The first step is to understand what magnetic field is. So, when you have calculated a magnetic field, what is it?

7. May 17, 2010

### crosbykins

-magnetic field is magnetic force a magnetic can produce. the strength of the magnetic field (B) is directly proportional to current and directly proportional to number of loops if current is constant.

8. May 17, 2010

### crosbykins

can someone please help me indentify the original field strength, B, in the info given. Is it 30N? Isn't B supposed to be measured in telsa (T)....Please someone respond...before the morning...

9. May 17, 2010

### fearTheEcma

This is partially true. A magnetic field is a potential. When something is put into a magnetic field, some effect, such as attraction or repulsion, will be experienced by the object.

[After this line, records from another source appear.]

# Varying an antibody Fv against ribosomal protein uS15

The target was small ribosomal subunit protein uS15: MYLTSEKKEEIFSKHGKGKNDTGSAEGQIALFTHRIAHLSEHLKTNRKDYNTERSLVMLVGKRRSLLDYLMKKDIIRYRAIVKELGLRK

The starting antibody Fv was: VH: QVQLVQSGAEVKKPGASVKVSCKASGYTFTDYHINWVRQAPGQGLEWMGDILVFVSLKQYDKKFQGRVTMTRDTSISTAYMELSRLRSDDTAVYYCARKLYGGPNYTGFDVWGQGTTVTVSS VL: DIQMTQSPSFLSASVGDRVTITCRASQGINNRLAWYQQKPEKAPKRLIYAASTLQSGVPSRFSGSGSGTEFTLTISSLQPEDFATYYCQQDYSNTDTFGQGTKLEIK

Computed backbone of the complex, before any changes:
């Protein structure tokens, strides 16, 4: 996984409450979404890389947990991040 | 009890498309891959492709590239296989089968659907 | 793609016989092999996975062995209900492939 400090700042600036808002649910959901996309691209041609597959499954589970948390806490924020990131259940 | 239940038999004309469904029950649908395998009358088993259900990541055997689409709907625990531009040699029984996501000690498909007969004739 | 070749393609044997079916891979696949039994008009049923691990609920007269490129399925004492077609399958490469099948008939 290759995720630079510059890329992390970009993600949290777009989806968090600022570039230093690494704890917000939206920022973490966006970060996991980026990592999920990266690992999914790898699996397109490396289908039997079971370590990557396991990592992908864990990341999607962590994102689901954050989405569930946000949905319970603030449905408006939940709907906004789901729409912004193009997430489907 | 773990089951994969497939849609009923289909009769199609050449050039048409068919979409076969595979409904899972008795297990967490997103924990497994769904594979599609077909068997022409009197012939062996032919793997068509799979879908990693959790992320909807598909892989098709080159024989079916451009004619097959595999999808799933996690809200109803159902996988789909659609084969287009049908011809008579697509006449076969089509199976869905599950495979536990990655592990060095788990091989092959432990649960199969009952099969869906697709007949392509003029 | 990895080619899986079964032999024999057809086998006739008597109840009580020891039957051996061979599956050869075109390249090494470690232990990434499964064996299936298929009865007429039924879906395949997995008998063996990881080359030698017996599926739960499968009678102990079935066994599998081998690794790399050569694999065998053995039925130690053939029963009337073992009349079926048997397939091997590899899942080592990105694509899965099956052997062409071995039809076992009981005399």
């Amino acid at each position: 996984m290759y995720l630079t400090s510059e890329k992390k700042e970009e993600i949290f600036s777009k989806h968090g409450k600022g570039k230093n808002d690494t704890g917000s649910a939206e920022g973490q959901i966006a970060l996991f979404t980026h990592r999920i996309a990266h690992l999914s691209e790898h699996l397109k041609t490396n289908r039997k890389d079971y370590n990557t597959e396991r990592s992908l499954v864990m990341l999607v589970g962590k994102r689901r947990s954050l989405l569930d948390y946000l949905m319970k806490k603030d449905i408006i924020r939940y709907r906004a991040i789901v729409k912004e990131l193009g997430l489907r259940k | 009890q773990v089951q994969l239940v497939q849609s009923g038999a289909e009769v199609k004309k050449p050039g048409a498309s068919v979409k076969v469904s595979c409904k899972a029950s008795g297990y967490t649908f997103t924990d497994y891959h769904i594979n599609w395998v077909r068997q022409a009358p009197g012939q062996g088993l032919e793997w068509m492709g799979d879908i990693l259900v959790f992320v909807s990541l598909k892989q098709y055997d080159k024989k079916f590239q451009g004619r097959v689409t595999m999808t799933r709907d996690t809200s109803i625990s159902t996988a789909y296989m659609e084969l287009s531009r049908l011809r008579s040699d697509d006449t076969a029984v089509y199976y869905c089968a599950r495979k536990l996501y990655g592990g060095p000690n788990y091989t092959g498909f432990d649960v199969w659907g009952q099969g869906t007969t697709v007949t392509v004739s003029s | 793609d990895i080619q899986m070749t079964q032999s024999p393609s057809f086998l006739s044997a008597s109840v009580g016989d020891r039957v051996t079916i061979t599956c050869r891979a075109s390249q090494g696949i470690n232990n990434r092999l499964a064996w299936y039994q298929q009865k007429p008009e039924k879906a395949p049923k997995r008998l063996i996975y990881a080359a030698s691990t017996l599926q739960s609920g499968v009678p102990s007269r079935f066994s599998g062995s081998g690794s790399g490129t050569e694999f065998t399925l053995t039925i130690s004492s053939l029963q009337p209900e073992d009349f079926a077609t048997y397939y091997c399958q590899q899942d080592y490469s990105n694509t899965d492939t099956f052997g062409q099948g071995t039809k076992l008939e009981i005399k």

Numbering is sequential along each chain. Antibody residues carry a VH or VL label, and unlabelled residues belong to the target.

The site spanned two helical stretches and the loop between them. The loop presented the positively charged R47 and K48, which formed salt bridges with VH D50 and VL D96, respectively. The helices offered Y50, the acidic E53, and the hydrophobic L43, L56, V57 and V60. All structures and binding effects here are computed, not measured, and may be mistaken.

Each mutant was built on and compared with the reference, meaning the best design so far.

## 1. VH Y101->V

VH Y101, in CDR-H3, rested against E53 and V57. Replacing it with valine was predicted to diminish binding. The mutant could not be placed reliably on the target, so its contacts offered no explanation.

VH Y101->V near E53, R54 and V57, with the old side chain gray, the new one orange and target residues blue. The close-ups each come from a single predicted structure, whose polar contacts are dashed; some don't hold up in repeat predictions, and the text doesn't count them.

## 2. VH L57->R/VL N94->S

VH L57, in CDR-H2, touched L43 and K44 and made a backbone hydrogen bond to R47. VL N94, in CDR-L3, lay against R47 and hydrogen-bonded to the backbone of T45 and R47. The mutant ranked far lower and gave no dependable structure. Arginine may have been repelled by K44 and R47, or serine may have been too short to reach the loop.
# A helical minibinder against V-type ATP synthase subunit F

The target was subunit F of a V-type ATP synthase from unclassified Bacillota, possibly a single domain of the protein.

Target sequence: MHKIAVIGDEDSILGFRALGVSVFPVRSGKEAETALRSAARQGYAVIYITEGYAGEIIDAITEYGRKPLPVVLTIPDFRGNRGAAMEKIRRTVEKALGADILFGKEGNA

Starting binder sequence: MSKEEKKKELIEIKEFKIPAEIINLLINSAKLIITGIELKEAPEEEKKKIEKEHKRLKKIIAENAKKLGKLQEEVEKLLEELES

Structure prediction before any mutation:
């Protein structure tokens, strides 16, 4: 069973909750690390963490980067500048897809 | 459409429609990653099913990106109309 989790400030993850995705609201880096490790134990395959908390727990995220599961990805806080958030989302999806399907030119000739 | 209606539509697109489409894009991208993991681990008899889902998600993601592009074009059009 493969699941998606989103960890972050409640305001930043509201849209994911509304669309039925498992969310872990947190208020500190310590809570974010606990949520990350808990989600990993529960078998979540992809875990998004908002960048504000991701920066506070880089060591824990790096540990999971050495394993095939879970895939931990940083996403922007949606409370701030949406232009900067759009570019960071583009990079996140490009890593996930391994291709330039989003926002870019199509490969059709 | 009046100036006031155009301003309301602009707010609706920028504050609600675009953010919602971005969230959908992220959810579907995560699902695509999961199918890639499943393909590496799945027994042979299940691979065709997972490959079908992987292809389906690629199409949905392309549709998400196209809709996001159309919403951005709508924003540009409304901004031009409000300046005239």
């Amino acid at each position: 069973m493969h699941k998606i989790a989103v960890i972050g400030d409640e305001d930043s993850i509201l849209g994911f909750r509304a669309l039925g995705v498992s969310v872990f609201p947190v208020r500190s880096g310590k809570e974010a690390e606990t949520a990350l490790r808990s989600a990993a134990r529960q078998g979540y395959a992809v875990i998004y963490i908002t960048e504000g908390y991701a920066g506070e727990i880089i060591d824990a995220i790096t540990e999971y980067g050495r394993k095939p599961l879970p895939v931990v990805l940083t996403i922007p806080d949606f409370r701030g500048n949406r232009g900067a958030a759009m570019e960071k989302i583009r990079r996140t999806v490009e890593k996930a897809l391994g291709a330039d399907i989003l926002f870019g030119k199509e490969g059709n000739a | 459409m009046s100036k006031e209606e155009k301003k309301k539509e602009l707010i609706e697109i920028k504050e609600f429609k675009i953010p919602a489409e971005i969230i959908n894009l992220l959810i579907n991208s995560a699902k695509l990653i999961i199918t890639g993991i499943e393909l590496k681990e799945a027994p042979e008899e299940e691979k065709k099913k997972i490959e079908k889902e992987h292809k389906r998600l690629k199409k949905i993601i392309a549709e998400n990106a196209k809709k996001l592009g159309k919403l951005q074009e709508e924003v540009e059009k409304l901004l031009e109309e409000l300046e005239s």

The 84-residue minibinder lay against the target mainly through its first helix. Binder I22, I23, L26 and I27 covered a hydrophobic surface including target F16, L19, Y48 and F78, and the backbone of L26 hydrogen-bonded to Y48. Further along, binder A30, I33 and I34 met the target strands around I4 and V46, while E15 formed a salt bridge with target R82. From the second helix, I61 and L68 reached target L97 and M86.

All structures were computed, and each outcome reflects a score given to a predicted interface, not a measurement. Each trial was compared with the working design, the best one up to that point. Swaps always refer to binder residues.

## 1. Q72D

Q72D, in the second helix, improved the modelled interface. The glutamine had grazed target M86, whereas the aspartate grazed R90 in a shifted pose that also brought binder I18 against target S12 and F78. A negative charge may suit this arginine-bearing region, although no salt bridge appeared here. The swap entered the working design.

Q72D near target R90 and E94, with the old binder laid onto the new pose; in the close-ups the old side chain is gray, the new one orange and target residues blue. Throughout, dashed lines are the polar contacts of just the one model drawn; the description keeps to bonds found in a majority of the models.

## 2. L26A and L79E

Also, magnetic field is directly proportional to current and directly proportional to number of loops for a solenoid. This is a specific case. It is not bad to memorize results like this, but it is a problem to think that these specific results apply generally.

*steps off soapbox*

This is actually kind of an interesting problem. So, a magnetic field can create a pressure (thank you wikipedia). This pressure (force per unit area) is proportional to the magnetic field strength. The relation is $$P_B=B^2/(2\mu_0)$$. From this, you might be able to determine the initial magnetic field. However, knowing that $$P_B$$ is proportional to a fixed quantity in the problem, you should then be able to solve the initial problem.

10. May 17, 2010

### crosbykins

this is what i did:

a) 3.0A/1.5A
= 2

B, magnetic field strength, will be doubled.

b) 750/500
=1.5

B, magnetic field strength, will be increased by a factor of 1.5.

c) 2*1.5
= 3

B, magnetic field strength, will be tripled.

-is that correct...

11. May 17, 2010

### crosbykins

...the course i am in, is just university gr. 11 physics...am i supposed to use pressure in my calculations...what is the pressure...no value is given in the question

12. May 18, 2010

### fearTheEcma

Pressure, force per unit area, is most likely necessary to solve the problem. You know that you can assume that the area of the object does not change. Thus, the force that you are given is directly proportional to the magnetic field, which is directly proportional to the current and number of turns of a solenoid.

Now, you know the magnetic field from a solenoid is proportional to the current and number of turns. Thus, you should be able to figure out the new force based on the old force.

If you are having trouble seeing how to solve this problem, write down the equations you know, in this case the equation above for pressure from a magnetic field, pressure in terms of force, and magnetic field in terms of the current and number of turns for the solenoid. Then, plug one known equation into another equation. You should be able to reduce the equations so that you are equating one unknown to a set of knowns or constants.

If you really get stuck, post what you have figured out so far. Please include equations.

13. May 18, 2010

### fearTheEcma

That is all correct, now you just need to relate that to force.

14. May 18, 2010

### crosbykins

ok so, force is directly proportional to magnetic field strength...so the answers for f are the same

a) 2F

b) 1.5F

c) 3F

so...but what is F

15. May 18, 2010

### fearTheEcma

Pressure is force per unit area. However, I incorrectly stated above that pressure is directly proportional to the magnetic field. It is related, but not by direct proportionality. You should be able to see the relation in the equation that I included.

Now that you know the relation between magnetic field and pressure, as well as between pressure and force, you should be able to determine the force.